A 46-year-old Chinese man was referred to our hospital with normal free thyroxine, free triiodothyronine, thyrotropin, but lower total thyroxine and total triiodothyronine, and undetectable serum TBG, indicative of TBG-CD. Blood samples were obtained from the patient’s family members and thyroid function and serum TBG were evaluated. Genomic DNA from peripheral blood was sequenced to detect possible TBG mutation(s). Quantitative PCR high-resolution melting curve analysis was used to screen TBG-Poly (L283F) among 117 Chinese men. A novel mutation of TBG (p.Phe135Alafs*21), a 19-nucleotide insertion in exon 1, was identified, which resulted in a truncated TBG protein product and caused TBG-CD. The other mutation, identified in the proband’s father, is a known polymorphism, TBG-Poly (L283F). The frequency of the TBG-Poly allele among 117 unrelated Han Chinese men from northeast China was 21.37%.

CONCLUSION

A novel mutation in the TBG gene associated with the TBG-CD phenotype was identified in a Chinese family.

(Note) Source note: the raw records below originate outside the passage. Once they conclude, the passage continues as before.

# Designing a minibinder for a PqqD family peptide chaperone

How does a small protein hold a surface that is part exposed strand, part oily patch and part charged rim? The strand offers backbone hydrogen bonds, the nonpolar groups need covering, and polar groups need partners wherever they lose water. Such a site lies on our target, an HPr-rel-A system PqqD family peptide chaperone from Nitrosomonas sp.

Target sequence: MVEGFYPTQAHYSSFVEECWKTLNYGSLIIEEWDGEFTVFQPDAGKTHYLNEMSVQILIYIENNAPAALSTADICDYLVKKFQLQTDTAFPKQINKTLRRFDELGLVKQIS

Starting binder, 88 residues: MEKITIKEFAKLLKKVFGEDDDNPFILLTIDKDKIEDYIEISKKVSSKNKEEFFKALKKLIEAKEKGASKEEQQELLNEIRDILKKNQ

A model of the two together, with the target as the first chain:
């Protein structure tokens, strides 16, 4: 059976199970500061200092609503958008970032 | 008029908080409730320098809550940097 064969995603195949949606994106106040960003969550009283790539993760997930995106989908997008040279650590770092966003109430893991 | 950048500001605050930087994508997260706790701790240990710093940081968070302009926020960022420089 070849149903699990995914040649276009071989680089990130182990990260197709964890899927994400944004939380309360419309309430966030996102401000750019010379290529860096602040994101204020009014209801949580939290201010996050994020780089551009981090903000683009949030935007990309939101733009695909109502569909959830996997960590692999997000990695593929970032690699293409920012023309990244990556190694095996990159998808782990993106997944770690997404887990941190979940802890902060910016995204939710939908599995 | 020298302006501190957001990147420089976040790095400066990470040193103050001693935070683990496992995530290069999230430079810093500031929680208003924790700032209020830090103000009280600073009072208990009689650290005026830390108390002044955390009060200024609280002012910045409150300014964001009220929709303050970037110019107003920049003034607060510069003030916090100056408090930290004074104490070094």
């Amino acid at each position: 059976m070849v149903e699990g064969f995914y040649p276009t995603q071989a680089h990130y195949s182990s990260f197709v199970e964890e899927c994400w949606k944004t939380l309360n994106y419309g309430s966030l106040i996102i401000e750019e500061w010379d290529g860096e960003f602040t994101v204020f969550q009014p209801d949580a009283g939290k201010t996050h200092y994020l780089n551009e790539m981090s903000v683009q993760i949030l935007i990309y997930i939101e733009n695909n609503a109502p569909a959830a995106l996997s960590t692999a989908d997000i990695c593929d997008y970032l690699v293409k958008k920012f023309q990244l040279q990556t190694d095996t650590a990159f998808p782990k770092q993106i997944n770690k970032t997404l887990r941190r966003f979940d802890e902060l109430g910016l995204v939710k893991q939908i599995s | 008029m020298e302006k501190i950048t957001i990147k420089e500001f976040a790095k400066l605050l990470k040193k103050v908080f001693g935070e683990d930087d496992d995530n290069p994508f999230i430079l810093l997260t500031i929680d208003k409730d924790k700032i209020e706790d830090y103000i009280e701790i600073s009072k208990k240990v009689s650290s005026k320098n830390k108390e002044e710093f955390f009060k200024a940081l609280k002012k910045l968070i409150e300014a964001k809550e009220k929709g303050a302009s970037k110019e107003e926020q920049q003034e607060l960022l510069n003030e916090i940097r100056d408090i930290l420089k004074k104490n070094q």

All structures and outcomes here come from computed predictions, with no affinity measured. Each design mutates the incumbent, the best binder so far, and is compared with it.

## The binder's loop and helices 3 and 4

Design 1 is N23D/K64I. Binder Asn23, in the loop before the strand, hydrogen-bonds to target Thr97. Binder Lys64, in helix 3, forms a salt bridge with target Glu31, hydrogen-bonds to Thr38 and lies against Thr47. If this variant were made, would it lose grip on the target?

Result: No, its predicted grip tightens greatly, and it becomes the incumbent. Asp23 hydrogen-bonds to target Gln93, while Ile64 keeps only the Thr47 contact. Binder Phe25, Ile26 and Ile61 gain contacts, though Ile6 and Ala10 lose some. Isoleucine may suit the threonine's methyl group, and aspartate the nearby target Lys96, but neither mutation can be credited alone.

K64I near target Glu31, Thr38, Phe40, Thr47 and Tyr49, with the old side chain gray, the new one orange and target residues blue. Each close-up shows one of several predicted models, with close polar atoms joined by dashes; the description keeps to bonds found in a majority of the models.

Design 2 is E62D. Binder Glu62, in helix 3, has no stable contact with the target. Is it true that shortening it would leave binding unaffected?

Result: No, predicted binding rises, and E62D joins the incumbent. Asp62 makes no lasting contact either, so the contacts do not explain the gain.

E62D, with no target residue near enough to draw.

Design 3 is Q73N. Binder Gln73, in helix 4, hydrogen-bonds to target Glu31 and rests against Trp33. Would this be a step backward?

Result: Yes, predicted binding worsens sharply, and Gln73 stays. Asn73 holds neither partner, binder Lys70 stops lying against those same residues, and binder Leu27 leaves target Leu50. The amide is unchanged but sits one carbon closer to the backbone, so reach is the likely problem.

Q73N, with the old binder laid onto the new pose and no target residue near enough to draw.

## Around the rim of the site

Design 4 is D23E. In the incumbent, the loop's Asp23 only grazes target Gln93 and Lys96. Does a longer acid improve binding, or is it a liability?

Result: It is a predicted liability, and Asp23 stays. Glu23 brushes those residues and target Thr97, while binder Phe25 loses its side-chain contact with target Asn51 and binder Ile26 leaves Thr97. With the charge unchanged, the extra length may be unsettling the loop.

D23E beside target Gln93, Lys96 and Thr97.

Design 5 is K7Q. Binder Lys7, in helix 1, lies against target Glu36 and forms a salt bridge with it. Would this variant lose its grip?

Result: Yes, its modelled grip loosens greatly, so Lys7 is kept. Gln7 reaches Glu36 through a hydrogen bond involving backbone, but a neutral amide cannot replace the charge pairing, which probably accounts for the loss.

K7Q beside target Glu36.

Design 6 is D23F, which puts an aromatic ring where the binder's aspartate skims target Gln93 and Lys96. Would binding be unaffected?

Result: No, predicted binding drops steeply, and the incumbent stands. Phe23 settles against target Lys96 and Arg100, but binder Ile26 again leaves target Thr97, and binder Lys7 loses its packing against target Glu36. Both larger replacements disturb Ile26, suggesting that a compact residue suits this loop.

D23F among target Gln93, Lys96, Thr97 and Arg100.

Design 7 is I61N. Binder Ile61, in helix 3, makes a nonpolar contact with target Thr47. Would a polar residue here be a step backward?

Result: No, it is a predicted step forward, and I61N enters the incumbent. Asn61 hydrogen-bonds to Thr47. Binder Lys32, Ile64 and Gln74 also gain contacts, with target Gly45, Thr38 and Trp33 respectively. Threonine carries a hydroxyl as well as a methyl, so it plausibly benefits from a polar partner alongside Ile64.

Additionally, it was found that 21.37% of Chinese males had TBG-Poly (L283F).

Keywords: Thyroxine-binding globulin; Complete thyroxine-binding globulin deficiency; Partial thyroxine-binding globulin deficiency; Gene polymorphism; Case report

Core tip: We present herein a novel thyroxine-binding globulin (TBG) mutation in exon 1, c.381_382 ins TTGCAGATAGGAAATGCCC (p.Phe135Alafs*21), which was associated with complete TGB deficiency in a Chinese family. This 19-nucleotide insertion in exon 1 resulted in a frameshift and a premature stop codon at position 155 of the protein coding sequence. TBG deficiency is often misdiagnosed as hypothyroidism. Clinical awareness is needed to correctly diagnose affected individuals and avoid unnecessary treatment. Genomic testing is a method to identify the mutation carriers and provide appropriate genetic counseling for affected individuals.